Stored dataset items:
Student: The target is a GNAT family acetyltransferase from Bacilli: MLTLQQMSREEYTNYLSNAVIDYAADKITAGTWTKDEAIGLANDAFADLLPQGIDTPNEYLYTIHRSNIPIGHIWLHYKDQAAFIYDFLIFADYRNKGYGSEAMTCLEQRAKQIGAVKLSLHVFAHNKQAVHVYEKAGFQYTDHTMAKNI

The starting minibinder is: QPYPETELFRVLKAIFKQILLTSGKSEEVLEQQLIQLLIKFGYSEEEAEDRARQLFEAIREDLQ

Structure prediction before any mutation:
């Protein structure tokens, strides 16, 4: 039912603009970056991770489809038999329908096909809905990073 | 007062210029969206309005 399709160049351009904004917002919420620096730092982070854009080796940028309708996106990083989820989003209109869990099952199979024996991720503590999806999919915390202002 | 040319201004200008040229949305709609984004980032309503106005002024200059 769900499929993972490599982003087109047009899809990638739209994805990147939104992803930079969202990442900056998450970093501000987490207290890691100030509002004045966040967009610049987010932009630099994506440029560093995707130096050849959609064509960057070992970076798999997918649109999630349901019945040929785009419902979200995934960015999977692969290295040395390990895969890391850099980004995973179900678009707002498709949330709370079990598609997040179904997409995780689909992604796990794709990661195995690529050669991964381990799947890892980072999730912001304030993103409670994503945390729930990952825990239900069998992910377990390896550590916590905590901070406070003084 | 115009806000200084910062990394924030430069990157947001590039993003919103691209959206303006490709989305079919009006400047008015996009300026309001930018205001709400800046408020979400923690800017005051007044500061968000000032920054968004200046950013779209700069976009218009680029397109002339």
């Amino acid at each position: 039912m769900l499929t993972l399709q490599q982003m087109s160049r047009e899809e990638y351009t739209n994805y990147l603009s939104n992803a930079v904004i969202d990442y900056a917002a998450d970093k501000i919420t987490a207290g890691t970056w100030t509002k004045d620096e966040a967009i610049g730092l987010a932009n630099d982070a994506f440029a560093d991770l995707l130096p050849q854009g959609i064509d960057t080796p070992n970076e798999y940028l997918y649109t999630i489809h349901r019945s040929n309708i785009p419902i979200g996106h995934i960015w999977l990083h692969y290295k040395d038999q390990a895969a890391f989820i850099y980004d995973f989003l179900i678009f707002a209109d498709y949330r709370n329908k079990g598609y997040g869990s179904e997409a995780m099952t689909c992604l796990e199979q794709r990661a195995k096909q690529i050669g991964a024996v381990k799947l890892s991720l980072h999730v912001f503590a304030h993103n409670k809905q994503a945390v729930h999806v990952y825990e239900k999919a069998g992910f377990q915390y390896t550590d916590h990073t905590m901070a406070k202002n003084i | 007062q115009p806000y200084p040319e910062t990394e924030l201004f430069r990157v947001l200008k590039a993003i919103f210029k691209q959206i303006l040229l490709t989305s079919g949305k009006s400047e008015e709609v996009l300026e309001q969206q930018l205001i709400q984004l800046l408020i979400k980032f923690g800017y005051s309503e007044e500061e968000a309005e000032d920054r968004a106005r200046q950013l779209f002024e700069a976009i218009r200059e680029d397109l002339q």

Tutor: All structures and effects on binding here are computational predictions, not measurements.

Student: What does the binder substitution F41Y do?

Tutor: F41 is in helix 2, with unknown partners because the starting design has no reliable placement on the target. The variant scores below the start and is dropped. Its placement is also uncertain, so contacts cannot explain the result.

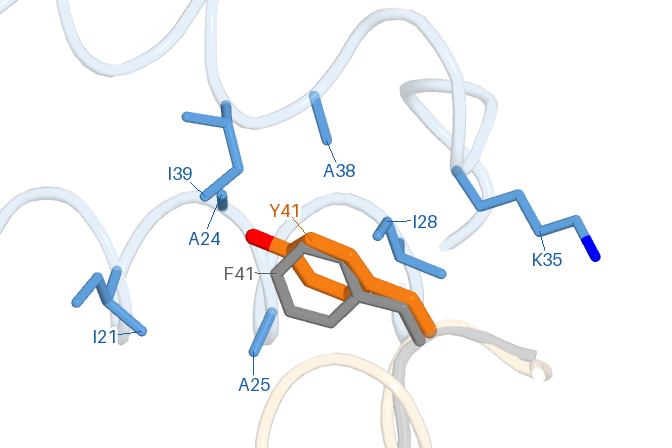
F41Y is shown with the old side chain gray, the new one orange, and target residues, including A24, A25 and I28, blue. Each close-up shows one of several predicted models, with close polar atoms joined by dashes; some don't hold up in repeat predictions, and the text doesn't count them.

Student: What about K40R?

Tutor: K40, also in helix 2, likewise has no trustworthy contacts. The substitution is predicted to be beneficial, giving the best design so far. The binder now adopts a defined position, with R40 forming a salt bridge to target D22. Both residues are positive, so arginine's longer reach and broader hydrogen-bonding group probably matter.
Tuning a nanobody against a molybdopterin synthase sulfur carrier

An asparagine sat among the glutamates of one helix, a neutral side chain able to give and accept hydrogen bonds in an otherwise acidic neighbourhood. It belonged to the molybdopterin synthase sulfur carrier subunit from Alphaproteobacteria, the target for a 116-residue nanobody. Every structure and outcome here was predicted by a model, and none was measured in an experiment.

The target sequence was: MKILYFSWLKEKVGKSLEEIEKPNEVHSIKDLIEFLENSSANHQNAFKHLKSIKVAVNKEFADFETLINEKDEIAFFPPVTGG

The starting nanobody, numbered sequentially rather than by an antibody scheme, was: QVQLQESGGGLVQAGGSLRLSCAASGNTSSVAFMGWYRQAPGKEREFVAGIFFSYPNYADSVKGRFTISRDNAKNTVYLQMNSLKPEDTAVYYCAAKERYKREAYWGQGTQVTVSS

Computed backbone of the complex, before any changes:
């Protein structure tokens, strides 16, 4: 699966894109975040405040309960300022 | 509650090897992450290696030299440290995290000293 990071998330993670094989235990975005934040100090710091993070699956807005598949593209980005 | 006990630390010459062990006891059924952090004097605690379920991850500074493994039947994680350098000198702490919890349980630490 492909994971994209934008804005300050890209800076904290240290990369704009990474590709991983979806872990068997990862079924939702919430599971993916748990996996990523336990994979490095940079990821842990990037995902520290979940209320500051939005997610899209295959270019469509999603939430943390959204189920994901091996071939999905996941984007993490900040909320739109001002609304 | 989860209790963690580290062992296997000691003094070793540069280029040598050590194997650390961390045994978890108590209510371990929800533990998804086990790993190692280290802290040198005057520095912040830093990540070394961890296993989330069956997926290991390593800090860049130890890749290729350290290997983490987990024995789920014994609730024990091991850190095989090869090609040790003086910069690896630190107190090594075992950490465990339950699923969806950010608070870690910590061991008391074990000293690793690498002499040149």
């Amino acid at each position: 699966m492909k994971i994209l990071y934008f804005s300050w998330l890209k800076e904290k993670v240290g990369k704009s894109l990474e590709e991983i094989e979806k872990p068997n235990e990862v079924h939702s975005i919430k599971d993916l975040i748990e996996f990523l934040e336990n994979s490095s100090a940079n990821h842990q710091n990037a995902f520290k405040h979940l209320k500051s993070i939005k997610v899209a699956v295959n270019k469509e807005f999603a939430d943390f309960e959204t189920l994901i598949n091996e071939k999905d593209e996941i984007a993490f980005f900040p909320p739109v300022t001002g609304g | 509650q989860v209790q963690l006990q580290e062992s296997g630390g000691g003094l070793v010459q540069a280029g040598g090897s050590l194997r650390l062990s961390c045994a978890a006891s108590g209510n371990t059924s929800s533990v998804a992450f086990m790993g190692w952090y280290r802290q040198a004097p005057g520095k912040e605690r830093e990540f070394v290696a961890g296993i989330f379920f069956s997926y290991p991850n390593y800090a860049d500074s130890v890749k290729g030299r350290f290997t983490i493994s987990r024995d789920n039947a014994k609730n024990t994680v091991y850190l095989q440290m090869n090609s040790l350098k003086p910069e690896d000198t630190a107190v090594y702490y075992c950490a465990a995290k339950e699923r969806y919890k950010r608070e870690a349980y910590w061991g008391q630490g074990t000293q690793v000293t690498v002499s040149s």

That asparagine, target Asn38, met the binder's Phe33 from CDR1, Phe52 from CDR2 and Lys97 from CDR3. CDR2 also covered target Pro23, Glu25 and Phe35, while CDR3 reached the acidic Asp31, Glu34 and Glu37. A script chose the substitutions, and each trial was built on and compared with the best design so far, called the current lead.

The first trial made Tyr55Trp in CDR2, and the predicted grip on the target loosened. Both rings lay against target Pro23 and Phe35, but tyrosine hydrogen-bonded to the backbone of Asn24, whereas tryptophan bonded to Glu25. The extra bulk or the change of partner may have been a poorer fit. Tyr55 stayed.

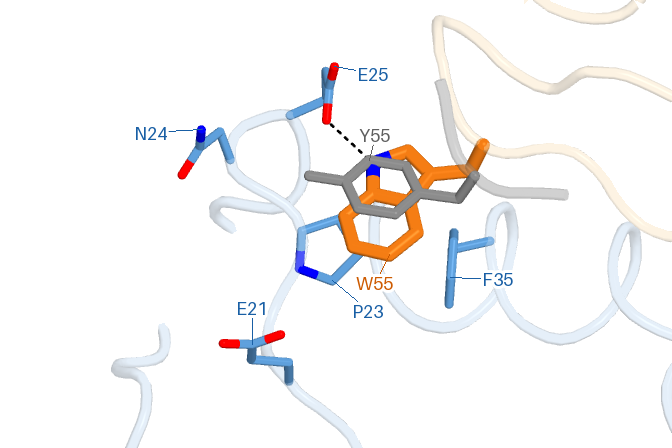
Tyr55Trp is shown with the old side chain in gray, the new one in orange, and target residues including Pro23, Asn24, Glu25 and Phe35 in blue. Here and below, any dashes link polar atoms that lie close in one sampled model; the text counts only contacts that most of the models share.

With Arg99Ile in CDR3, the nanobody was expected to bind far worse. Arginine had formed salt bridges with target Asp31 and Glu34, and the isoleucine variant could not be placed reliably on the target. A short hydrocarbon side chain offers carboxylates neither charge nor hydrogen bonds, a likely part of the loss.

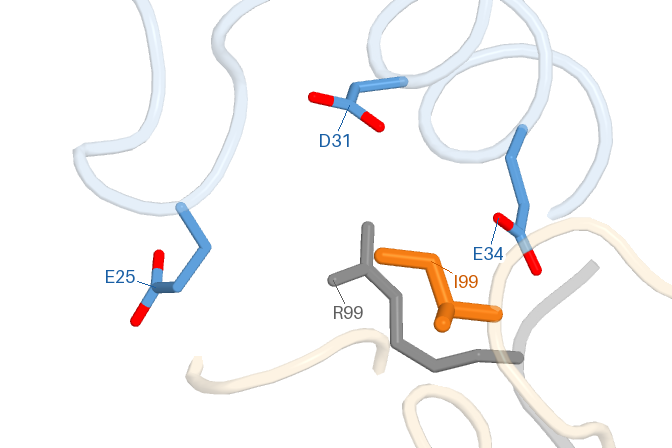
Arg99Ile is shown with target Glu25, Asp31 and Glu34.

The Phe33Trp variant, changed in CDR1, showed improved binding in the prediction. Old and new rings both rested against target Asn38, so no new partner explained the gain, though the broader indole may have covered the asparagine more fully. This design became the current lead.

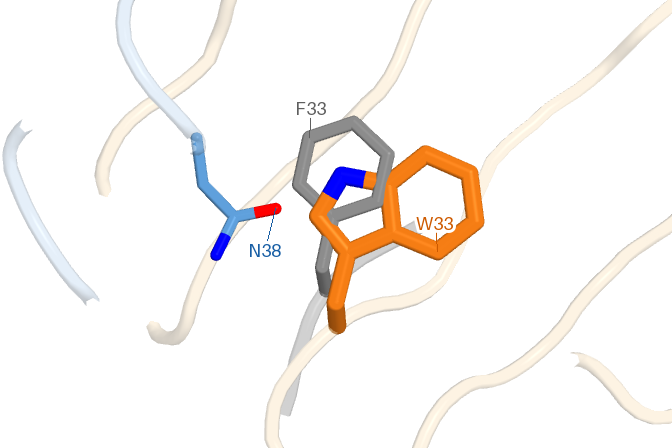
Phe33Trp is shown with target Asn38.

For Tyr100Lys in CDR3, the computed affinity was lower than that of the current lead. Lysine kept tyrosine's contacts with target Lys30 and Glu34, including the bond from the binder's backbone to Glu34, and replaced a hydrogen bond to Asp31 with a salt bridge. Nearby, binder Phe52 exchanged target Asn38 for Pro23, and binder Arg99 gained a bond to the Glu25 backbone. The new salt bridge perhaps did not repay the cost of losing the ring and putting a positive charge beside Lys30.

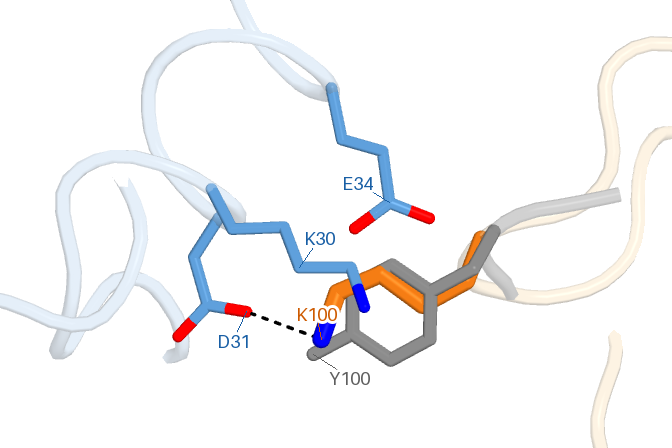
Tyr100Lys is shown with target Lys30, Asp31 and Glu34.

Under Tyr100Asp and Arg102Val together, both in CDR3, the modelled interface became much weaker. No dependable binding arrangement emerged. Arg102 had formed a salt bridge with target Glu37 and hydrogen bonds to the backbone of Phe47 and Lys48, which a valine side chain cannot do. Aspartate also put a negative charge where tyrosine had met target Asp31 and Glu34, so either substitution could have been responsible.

● Task item: Using the data above, transcribe exactly the lines between those containing "Tutor: All structures" and "Tuning a nanobody", inclusive, and leave every picture behind.

● Worked solution:
Tutor: All structures and effects on binding here are computational predictions, not measurements.

Student: What does the binder substitution F41Y do?

Tutor: F41 is in helix 2, with unknown partners because the starting design has no reliable placement on the target. The variant scores below the start and is dropped. Its placement is also uncertain, so contacts cannot explain the result.

F41Y is shown with the old side chain gray, the new one orange, and target residues, including A24, A25 and I28, blue. Each close-up shows one of several predicted models, with close polar atoms joined by dashes; some don't hold up in repeat predictions, and the text doesn't count them.

Student: What about K40R?

Tutor: K40, also in helix 2, likewise has no trustworthy contacts. The substitution is predicted to be beneficial, giving the best design so far. The binder now adopts a defined position, with R40 forming a salt bridge to target D22. Both residues are positive, so arginine's longer reach and broader hydrogen-bonding group probably matter.
Tuning a nanobody against a molybdopterin synthase sulfur carrier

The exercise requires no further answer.